Khodorkovsky found guilty
On May 16, 2005, the judgment of the Meshchansky District Court (Moscow) found Khodorkovsky guilty of the crimes stipulated under different Articles of the Criminal Code and imposed a final sentence in the form of imprisonment for a term of nine years in a correctional colony. As a result, the main oil-producing assets of Yukos became the property of the state oil company Rosneft, and the company Yukos became bankrupt.
He quotes another source as noting that vertical integration and transfer pricing were used by most mining companies.

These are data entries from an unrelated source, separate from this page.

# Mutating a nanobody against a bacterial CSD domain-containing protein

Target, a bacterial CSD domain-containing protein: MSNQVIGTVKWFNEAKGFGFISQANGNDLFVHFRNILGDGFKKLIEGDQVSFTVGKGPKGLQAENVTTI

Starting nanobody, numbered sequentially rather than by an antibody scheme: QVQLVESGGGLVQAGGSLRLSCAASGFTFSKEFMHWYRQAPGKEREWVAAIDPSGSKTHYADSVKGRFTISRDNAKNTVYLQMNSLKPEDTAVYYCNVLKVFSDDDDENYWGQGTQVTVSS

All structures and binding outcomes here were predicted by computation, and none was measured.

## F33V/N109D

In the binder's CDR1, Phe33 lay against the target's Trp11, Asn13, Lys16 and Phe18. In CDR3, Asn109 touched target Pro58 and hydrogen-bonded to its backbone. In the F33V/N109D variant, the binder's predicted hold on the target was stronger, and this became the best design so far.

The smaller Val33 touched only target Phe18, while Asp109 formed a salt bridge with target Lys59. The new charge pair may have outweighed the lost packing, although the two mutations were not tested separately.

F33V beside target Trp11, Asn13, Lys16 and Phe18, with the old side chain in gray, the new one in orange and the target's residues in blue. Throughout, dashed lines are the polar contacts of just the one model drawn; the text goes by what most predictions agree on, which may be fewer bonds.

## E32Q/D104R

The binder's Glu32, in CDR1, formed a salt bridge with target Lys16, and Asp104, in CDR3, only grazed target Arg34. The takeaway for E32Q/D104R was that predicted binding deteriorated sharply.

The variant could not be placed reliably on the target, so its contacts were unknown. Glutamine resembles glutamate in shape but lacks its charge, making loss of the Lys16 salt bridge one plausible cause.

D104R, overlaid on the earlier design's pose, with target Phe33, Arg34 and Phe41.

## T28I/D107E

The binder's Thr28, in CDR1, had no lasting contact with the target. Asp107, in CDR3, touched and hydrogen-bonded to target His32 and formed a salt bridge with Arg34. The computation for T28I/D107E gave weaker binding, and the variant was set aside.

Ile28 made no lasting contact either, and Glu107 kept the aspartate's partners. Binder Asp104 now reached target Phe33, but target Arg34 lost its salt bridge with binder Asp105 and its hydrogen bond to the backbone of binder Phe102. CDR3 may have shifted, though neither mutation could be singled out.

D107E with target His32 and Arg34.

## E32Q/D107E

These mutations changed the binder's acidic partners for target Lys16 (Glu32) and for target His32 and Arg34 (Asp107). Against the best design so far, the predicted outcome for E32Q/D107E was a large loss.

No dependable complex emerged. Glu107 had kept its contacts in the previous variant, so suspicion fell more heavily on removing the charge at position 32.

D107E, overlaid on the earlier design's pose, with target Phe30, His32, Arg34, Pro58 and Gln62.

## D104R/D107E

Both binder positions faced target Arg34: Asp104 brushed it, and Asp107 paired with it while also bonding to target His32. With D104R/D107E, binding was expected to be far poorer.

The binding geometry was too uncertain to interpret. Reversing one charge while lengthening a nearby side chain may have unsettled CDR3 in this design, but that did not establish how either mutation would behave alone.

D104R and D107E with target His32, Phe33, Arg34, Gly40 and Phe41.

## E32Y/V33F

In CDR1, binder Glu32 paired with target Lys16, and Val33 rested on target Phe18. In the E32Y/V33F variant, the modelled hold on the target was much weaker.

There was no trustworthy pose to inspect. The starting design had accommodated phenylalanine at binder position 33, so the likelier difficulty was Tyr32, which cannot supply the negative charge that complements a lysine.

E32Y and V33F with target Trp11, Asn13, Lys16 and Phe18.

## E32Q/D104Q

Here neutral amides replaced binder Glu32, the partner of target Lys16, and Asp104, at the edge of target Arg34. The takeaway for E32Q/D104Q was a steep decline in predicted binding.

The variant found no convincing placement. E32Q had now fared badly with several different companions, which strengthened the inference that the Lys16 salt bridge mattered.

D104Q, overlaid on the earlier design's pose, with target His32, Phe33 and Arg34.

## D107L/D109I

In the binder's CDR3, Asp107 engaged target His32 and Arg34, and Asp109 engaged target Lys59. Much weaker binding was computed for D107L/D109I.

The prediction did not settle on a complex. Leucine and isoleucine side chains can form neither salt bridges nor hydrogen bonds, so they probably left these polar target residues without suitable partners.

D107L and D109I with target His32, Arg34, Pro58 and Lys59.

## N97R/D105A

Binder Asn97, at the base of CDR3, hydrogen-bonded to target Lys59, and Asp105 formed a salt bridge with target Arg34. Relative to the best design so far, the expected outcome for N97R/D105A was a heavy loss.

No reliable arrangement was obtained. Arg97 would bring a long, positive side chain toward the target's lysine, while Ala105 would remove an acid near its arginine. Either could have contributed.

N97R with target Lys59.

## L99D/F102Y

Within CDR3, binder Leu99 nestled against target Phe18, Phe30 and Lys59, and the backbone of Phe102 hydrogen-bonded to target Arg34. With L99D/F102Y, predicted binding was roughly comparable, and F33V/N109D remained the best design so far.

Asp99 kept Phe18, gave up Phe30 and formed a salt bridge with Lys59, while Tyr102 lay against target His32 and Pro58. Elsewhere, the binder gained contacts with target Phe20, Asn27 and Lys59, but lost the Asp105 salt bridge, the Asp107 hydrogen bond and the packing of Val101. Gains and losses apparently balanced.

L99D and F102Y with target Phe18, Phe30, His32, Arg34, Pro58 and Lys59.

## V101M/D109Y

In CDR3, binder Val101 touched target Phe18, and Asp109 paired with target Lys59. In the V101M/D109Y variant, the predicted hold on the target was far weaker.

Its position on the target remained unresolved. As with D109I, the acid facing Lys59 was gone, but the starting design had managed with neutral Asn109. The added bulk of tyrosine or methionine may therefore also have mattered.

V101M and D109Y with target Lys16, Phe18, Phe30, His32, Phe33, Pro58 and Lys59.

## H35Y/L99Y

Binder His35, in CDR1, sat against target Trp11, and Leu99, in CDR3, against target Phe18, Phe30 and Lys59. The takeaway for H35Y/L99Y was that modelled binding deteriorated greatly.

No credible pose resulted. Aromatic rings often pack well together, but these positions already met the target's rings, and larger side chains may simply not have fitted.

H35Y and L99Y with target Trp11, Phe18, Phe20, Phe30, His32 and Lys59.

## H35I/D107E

He says that other companies received a higher tax bill due to the inferior talents of their lawyers and accountants in comparison with those of Yukos, who used tax optimization techniques and efforts to protect the legality of these activities on an extremely large scale. For a long time, the Yukos government relations department successfully blocked any resistance of regional authorities to tax optimization, including the arbitration courts, but this led Yukos management to a loss of vigilance and they were not forced to think about urgent changes in company strategy.

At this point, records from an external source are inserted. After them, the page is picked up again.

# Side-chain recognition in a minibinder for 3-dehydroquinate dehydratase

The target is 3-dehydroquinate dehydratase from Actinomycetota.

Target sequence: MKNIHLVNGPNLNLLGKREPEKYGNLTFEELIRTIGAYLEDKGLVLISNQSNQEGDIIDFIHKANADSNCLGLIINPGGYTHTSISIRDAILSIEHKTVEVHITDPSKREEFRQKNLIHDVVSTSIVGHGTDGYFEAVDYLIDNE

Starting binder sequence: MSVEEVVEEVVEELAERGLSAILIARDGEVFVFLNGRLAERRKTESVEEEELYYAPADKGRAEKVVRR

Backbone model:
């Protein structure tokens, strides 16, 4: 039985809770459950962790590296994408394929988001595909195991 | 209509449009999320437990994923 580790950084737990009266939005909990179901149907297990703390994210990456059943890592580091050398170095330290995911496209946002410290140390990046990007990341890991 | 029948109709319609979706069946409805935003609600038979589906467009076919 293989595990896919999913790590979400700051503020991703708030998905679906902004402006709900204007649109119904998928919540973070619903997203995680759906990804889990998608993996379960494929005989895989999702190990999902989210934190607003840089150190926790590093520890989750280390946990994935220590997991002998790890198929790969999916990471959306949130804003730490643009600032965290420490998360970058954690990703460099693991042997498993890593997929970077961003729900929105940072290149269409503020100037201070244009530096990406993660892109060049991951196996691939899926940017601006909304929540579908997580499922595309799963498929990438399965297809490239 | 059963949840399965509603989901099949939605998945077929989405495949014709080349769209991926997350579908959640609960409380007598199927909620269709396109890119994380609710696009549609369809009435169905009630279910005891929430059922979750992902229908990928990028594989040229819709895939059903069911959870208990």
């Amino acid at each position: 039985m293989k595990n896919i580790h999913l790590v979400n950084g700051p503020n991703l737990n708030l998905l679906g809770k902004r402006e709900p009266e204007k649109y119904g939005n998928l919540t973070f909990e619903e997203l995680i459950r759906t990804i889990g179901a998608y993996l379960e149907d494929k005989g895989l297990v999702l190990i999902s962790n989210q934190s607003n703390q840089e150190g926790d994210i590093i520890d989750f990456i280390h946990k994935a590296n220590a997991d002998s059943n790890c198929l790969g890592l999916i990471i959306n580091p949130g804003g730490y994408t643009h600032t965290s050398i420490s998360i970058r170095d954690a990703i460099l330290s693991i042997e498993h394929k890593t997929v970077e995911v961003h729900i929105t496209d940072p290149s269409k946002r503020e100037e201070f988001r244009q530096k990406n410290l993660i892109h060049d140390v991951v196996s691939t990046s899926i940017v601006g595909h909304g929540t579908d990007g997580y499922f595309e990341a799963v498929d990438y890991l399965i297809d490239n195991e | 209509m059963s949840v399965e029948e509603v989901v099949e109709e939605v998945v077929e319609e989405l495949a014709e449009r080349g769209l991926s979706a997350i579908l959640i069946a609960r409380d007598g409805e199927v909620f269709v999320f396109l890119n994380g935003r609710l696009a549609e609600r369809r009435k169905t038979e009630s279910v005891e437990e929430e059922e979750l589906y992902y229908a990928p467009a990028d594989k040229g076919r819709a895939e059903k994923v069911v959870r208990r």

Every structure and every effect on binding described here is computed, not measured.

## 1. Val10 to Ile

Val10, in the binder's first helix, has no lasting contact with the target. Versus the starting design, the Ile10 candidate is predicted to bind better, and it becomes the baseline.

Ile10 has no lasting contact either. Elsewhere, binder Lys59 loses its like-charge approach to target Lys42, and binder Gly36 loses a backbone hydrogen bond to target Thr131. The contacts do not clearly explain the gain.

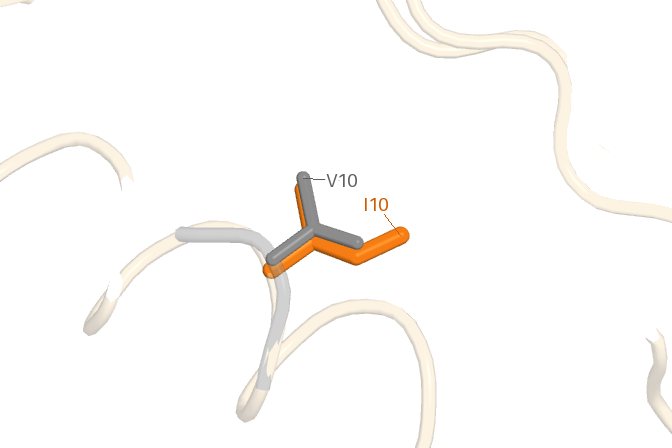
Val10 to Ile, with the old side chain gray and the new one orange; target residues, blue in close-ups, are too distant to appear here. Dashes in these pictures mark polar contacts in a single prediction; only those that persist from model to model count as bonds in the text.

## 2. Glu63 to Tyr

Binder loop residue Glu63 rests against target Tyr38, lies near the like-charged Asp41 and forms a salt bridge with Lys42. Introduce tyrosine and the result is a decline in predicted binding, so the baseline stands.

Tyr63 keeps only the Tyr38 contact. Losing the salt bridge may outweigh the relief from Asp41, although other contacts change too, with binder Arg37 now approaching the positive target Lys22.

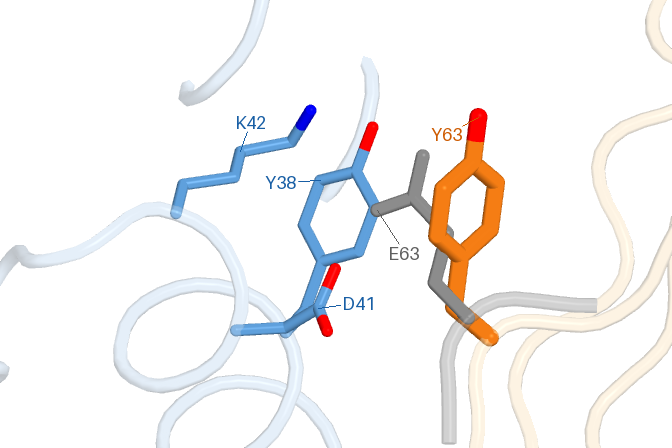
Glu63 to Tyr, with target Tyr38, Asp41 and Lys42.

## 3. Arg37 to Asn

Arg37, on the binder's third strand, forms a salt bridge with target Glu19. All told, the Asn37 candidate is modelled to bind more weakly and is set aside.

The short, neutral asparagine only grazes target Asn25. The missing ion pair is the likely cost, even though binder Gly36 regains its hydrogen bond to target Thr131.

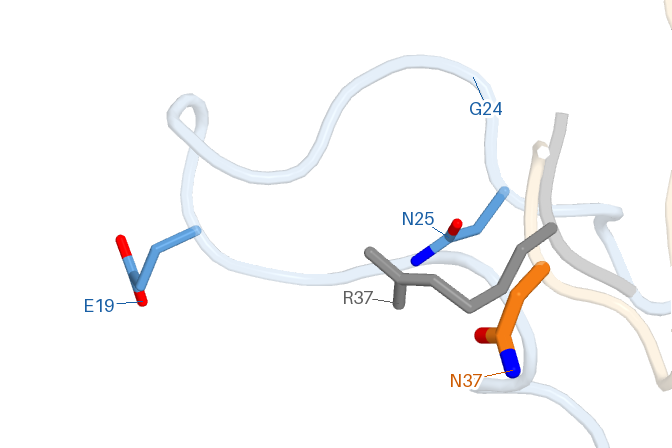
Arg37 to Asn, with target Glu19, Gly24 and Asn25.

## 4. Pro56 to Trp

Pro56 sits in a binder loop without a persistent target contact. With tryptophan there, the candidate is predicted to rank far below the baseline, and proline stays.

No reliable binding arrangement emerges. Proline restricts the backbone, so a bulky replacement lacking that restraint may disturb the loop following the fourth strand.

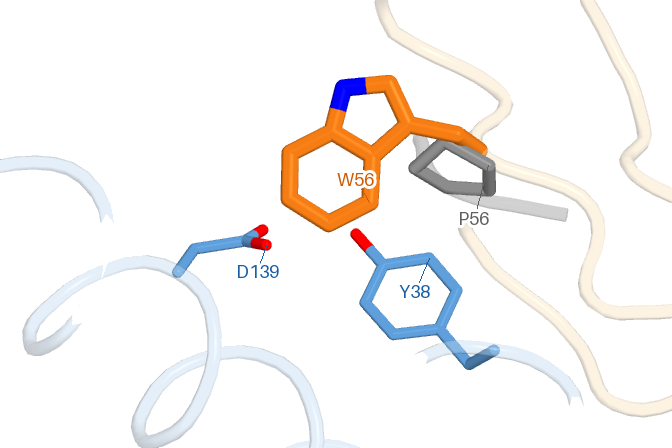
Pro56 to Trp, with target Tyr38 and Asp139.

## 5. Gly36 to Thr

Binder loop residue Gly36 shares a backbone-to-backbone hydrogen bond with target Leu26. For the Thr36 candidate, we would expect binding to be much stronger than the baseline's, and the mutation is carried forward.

“Tax Optimization” is the international corporate way of saying how to evade taxes.
While the West bought Khodorkovsky‘s story that the government went after him on taxes, because he brought attention to government corruption, Glazunov says, “Yukos is not an exceptional case; the Russian government has initiated other similar investigations against large oil companies that employed transfer pricing and demanded back-taxes and penalties. The oil giant Lukoil got a $200 million back-tax claim for 2000 and 2001 for use of transfer pricing. The TNK oil company was hit with a tax claim for nearly $1 billion for 2000.
His citations about Lukoil and TNK are from this article I wrote for CorpWatch in 2005.
Citizens think backroom asset deals are frauds
He quotes Paul Klebnikov, the Forbes journalist murdered in Moscow in 2004, that when a business buys state assets in the course of a backroom deal and at such a low price, it takes the large risk that its rights to the new property will never be safe. Citizens will consider this business as a fraud, and the state will take it as a custodian rather than the asset‘s real owner.
Glazunov says that “transfer pricing was the dominant strategy in almost all large Russian oil companies in the 2000s.
He writes, “In all cases, large oil companies‘ production subsidiaries sold crude oil at dramatically below-market prices to shell companies which were established in SEZs (special economic zones) and were affiliated with the central companies. Shell companies sold oil and/or petroleum products to domestic and foreign buyers at market prices, they also managed to resell oil or oil products a few times between different affiliated companies which could be in different jurisdictions and had different tax benefits.” Note the offshore chart above.
“Companies strictly controlled the full processes of the shell companies through placement of directors, force support and contracts with the shell company. Under contracts, oil giants organised the purchase, transport, processing and sale of oil and petroleum products. The shell companies received the main part of the profit resulting from the sale of oil. The transfer pricing policies allowed oil giants to avoid taxes as the shell companies had large tax privileges in different sorts of taxation.”
Western commentators and governments look back at the Yeltsin period with nostalgia. Since Western banks run the offshore system, they probably got a nice piece of the action.
Corporate Strategy in Post-Communist Russia, by Mikhail Glazunov, Routledge, 2016.